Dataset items
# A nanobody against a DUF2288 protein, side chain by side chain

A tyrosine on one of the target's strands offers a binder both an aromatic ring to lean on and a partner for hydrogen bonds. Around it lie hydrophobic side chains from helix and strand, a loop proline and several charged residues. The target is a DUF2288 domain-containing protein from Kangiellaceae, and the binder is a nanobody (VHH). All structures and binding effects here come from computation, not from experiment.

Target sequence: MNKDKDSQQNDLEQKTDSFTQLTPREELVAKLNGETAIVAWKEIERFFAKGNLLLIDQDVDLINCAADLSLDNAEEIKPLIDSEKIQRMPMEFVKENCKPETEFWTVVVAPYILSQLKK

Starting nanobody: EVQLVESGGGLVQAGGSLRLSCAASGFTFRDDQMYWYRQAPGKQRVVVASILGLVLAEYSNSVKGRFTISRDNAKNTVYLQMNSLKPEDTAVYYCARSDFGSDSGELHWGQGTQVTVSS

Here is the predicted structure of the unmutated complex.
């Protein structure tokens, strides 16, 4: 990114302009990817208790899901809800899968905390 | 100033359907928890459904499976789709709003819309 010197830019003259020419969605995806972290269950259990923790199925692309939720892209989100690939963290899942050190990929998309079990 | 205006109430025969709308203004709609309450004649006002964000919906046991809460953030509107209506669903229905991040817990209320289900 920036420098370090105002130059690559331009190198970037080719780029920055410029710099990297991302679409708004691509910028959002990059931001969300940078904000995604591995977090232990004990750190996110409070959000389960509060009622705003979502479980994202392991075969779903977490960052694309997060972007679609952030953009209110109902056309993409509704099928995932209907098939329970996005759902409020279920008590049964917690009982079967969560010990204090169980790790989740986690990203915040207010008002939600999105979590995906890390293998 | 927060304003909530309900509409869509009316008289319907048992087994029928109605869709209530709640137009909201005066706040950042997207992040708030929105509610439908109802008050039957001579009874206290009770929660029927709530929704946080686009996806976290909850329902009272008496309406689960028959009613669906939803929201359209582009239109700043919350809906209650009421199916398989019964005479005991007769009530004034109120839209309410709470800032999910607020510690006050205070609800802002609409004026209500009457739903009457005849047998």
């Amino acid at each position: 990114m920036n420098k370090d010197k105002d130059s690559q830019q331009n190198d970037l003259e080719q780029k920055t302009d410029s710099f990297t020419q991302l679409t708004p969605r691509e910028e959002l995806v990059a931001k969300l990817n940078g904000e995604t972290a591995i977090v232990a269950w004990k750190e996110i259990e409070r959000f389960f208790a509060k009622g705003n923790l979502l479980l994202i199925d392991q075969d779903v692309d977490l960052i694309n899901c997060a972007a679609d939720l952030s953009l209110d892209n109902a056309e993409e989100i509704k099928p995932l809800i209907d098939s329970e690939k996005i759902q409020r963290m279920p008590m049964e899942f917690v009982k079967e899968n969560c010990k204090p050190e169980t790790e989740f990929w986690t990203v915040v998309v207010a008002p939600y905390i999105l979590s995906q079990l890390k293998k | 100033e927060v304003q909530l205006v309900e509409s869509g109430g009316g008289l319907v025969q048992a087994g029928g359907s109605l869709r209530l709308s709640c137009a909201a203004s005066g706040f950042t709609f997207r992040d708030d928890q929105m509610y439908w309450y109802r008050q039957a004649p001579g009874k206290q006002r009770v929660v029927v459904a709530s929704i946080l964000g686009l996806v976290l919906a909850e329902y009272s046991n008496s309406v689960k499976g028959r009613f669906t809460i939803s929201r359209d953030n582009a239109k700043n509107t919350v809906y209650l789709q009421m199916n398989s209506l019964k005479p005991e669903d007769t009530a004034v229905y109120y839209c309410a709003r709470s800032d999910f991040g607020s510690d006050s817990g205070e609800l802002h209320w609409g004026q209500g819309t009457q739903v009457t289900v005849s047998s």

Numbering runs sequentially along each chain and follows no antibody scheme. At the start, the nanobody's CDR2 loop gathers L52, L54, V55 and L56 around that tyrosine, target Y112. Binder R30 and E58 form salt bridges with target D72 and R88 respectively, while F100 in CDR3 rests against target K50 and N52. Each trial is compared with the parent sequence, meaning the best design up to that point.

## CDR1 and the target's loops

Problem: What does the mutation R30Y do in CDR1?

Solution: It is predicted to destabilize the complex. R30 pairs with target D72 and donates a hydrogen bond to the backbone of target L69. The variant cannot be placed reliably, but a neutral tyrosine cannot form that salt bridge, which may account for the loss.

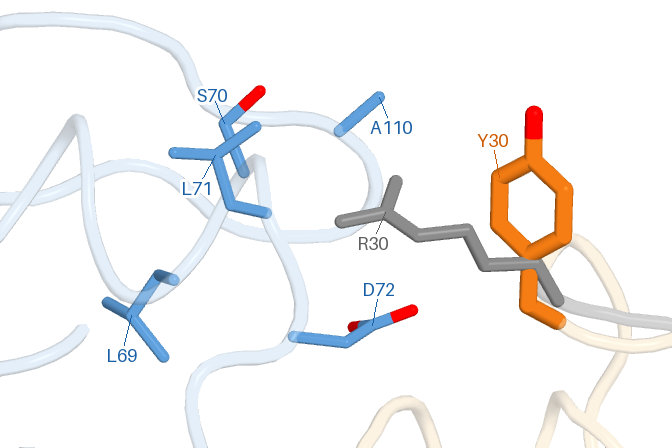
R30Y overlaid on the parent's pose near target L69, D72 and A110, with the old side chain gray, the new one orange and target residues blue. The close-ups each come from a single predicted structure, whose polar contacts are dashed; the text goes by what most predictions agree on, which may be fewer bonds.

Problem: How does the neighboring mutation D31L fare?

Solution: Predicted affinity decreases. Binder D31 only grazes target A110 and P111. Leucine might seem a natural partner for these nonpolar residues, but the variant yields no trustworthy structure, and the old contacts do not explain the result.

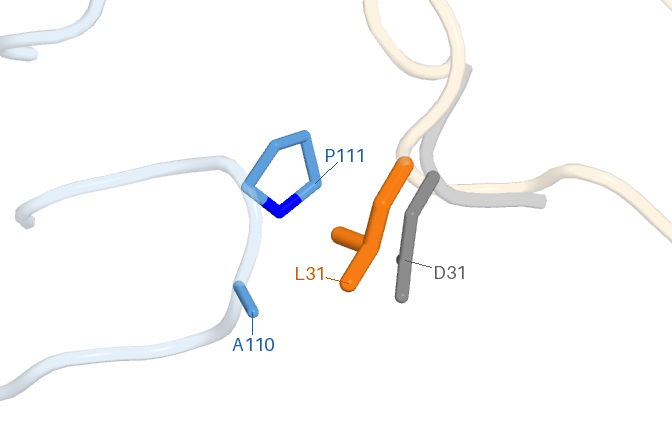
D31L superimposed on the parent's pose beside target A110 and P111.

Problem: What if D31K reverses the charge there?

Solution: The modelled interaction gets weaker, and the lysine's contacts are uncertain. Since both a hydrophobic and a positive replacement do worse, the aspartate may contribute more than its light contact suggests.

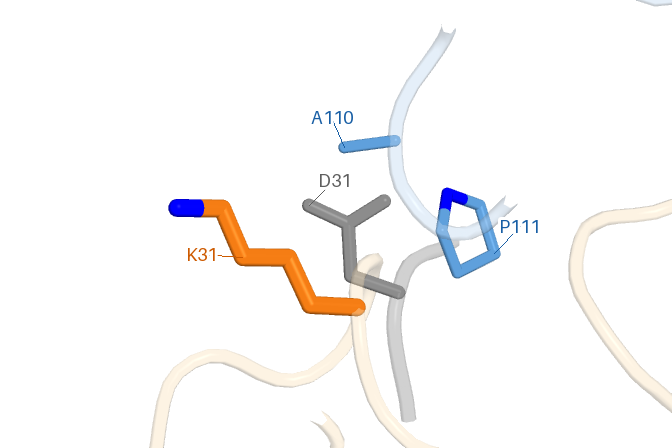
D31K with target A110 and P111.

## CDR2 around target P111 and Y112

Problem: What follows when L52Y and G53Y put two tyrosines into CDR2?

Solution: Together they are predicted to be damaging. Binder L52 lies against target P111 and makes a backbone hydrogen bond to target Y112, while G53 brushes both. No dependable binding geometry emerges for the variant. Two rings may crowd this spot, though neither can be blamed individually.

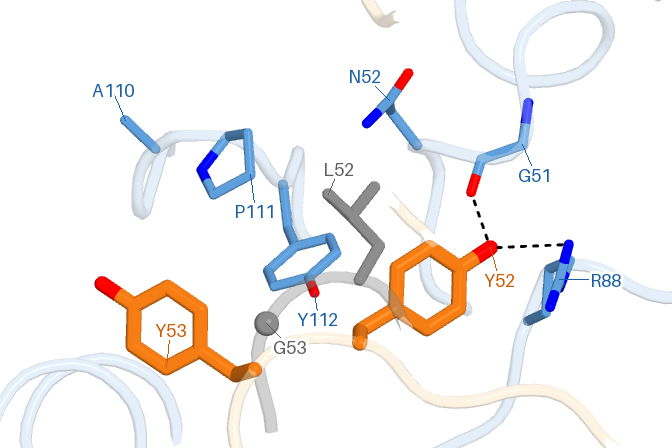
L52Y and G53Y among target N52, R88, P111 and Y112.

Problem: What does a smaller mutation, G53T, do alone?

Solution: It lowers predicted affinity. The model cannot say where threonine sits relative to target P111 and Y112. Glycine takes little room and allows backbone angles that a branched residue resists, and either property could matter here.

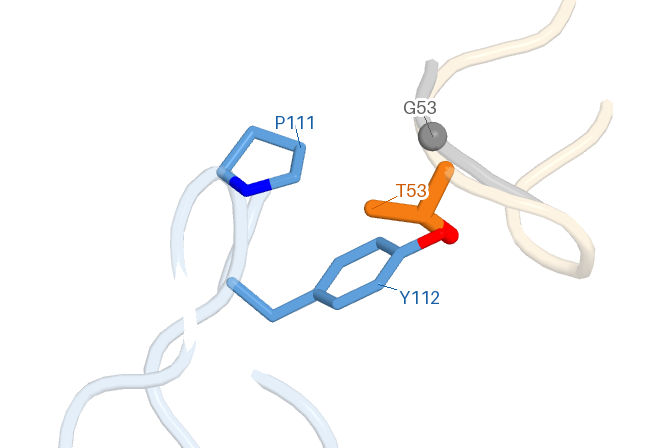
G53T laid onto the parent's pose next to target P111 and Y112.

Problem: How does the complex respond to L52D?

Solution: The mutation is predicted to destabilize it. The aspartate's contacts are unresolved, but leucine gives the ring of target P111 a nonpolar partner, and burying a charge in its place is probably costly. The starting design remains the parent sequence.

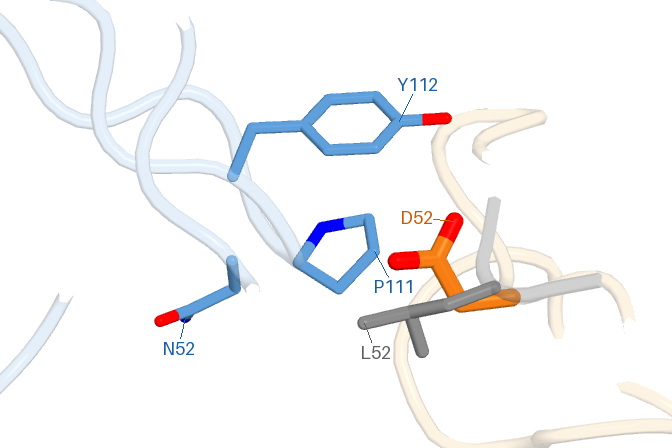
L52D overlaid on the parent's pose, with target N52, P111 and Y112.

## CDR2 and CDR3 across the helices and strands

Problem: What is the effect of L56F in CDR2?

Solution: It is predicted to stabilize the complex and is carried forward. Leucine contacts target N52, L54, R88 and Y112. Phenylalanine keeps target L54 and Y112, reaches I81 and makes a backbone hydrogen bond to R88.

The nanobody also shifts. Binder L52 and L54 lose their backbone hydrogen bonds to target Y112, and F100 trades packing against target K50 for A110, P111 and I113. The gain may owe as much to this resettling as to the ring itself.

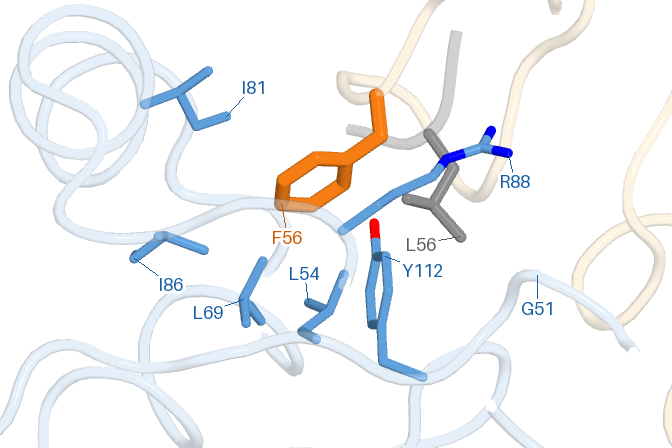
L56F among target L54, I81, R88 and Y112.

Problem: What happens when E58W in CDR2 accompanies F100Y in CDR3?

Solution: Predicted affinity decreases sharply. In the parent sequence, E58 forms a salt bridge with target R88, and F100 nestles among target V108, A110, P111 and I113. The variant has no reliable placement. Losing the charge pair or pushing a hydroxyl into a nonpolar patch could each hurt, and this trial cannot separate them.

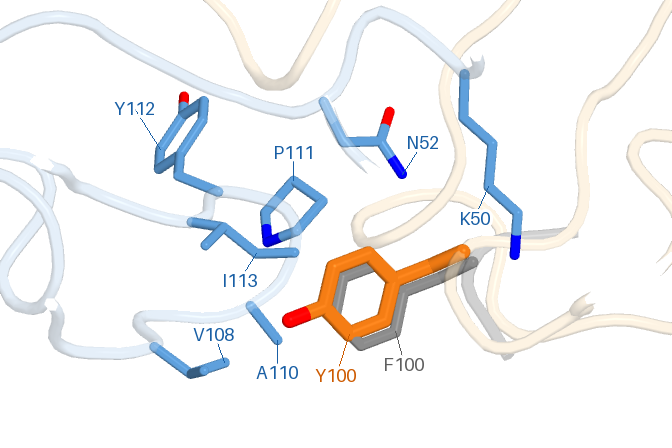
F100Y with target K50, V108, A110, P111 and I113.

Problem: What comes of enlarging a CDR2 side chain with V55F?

## Exercise brief
Wherever a line holds the word "contacts", copy that line out of the entries above.

## Answer for the task
R30Y overlaid on the parent's pose near target L69, D72 and A110, with the old side chain gray, the new one orange and target residues blue. The close-ups each come from a single predicted structure, whose polar contacts are dashed; the text goes by what most predictions agree on, which may be fewer bonds.
Solution: Predicted affinity decreases. Binder D31 only grazes target A110 and P111. Leucine might seem a natural partner for these nonpolar residues, but the variant yields no trustworthy structure, and the old contacts do not explain the result.
Solution: The modelled interaction gets weaker, and the lysine's contacts are uncertain. Since both a hydrophobic and a positive replacement do worse, the aspartate may contribute more than its light contact suggests.
Solution: The mutation is predicted to destabilize it. The aspartate's contacts are unresolved, but leucine gives the ring of target P111 a nonpolar partner, and burying a charge in its place is probably costly. The starting design remains the parent sequence.
Solution: It is predicted to stabilize the complex and is carried forward. Leucine contacts target N52, L54, R88 and Y112. Phenylalanine keeps target L54 and Y112, reaches I81 and makes a backbone hydrogen bond to R88.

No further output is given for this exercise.